== Material for this exercise

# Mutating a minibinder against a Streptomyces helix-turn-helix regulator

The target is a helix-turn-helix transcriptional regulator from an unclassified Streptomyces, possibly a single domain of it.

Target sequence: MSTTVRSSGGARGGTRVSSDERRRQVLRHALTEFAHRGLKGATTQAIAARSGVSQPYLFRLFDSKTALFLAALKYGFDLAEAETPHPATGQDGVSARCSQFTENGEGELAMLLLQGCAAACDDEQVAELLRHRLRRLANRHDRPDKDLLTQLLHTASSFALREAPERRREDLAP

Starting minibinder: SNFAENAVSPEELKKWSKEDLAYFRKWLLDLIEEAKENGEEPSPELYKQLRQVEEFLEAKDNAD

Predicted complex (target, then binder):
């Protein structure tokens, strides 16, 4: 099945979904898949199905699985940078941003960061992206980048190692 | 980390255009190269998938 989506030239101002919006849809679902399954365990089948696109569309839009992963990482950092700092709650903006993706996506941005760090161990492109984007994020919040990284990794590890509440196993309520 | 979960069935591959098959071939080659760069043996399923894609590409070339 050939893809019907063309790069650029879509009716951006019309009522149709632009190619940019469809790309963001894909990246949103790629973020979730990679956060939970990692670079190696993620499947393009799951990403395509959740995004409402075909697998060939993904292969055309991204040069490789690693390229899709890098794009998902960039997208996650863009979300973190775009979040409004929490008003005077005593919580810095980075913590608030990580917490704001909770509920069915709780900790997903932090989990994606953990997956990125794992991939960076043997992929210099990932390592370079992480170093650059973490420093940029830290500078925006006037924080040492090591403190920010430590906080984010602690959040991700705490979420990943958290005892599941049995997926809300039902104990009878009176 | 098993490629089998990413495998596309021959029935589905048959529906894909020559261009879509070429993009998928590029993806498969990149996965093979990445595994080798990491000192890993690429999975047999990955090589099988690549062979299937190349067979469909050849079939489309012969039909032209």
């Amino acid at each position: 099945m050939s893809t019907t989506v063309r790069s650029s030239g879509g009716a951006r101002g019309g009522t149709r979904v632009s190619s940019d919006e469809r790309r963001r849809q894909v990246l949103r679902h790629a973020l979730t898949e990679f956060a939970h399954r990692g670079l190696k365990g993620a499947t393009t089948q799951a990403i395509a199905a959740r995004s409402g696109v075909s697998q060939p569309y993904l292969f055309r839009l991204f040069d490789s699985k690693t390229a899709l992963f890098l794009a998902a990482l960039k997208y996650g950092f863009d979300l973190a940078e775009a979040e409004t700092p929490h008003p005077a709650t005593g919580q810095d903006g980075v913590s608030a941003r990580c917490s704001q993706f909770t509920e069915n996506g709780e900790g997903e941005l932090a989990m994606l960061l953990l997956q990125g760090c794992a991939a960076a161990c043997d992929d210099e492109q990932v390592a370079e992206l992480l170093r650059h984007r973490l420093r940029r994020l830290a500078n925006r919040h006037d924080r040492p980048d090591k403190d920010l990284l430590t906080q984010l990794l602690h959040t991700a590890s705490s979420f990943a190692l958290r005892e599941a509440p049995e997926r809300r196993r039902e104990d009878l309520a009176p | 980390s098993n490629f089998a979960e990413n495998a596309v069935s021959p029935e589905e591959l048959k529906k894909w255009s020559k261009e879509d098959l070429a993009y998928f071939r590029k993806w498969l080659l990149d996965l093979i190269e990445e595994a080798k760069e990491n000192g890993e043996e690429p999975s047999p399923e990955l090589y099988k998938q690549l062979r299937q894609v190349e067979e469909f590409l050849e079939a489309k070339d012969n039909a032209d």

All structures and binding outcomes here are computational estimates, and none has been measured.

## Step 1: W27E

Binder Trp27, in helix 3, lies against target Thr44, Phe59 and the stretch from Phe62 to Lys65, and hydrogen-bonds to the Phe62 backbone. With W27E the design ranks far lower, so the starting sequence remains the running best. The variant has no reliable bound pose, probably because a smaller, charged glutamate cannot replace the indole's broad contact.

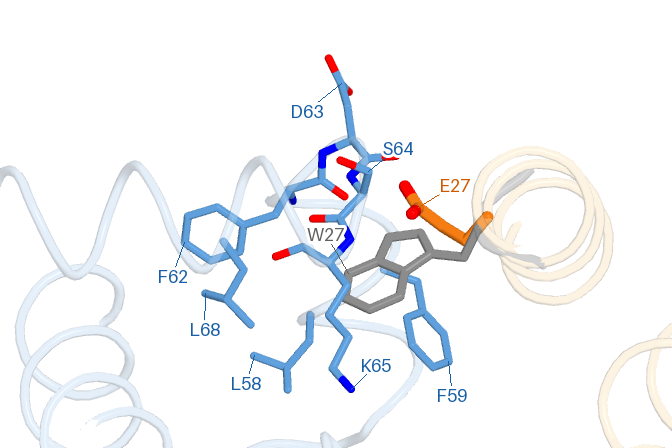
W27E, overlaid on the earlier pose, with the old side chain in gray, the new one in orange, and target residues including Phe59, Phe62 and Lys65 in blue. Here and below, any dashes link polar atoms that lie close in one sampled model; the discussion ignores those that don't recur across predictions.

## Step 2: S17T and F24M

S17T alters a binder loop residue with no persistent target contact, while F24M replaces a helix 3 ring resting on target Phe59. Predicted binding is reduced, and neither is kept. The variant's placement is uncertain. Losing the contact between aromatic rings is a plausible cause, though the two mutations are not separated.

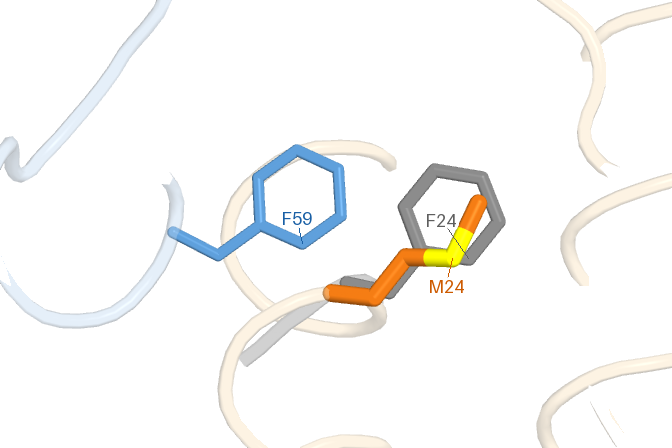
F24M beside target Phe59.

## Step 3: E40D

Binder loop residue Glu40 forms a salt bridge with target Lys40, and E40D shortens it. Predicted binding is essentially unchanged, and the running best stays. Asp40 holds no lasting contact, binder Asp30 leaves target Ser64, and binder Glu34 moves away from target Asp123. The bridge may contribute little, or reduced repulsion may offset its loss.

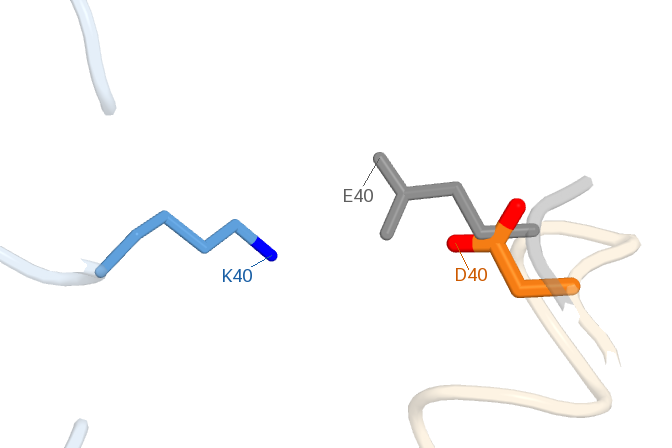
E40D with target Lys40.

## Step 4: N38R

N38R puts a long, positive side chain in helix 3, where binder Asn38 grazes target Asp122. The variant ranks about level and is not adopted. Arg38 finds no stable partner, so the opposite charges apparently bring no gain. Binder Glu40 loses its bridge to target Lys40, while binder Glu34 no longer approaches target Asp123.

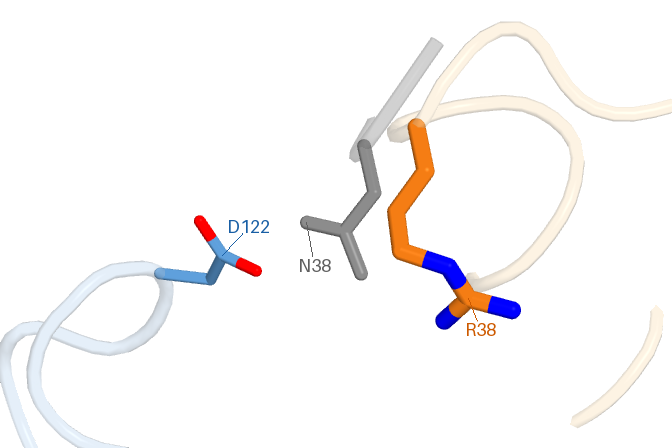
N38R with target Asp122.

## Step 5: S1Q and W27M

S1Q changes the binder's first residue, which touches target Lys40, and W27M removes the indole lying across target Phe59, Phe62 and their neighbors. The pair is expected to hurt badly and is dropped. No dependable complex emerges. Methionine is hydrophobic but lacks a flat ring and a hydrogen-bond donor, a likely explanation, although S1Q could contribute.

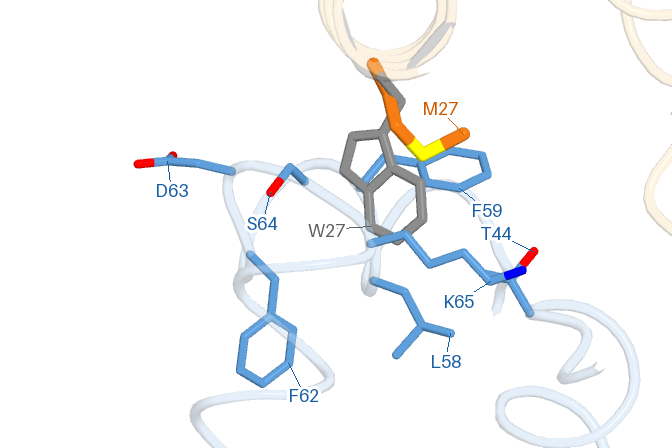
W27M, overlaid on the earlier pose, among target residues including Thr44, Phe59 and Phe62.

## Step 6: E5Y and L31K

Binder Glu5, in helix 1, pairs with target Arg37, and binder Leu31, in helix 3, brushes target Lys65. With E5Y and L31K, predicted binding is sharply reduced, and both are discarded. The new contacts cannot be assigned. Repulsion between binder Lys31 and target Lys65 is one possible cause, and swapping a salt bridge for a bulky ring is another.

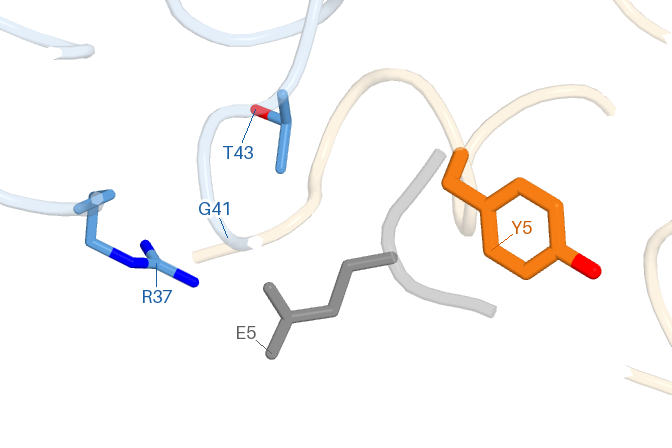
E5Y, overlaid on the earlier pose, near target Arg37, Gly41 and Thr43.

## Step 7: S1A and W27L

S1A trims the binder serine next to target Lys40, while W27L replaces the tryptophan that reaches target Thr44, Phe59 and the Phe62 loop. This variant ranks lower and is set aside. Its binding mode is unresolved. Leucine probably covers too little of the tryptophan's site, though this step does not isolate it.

====

_How to complete this task_
Quote every line from the beginning of the entries up to and including the line that contains "structure tokens, strides".

_Response area_
# Mutating a minibinder against a Streptomyces helix-turn-helix regulator

The target is a helix-turn-helix transcriptional regulator from an unclassified Streptomyces, possibly a single domain of it.

Target sequence: MSTTVRSSGGARGGTRVSSDERRRQVLRHALTEFAHRGLKGATTQAIAARSGVSQPYLFRLFDSKTALFLAALKYGFDLAEAETPHPATGQDGVSARCSQFTENGEGELAMLLLQGCAAACDDEQVAELLRHRLRRLANRHDRPDKDLLTQLLHTASSFALREAPERRREDLAP

Starting minibinder: SNFAENAVSPEELKKWSKEDLAYFRKWLLDLIEEAKENGEEPSPELYKQLRQVEEFLEAKDNAD

Predicted complex (target, then binder):
């Protein structure tokens, strides 16, 4: 099945979904898949199905699985940078941003960061992206980048190692 | 980390255009190269998938 989506030239101002919006849809679902399954365990089948696109569309839009992963990482950092700092709650903006993706996506941005760090161990492109984007994020919040990284990794590890509440196993309520 | 979960069935591959098959071939080659760069043996399923894609590409070339 050939893809019907063309790069650029879509009716951006019309009522149709632009190619940019469809790309963001894909990246949103790629973020979730990679956060939970990692670079190696993620499947393009799951990403395509959740995004409402075909697998060939993904292969055309991204040069490789690693390229899709890098794009998902960039997208996650863009979300973190775009979040409004929490008003005077005593919580810095980075913590608030990580917490704001909770509920069915709780900790997903932090989990994606953990997956990125794992991939960076043997992929210099990932390592370079992480170093650059973490420093940029830290500078925006006037924080040492090591403190920010430590906080984010602690959040991700705490979420990943958290005892599941049995997926809300039902104990009878009176 | 098993490629089998990413495998596309021959029935589905048959529906894909020559261009879509070429993009998928590029993806498969990149996965093979990445595994080798990491000192890993690429999975047999990955090589099988690549062979299937190349067979469909050849079939489309012969039909032209």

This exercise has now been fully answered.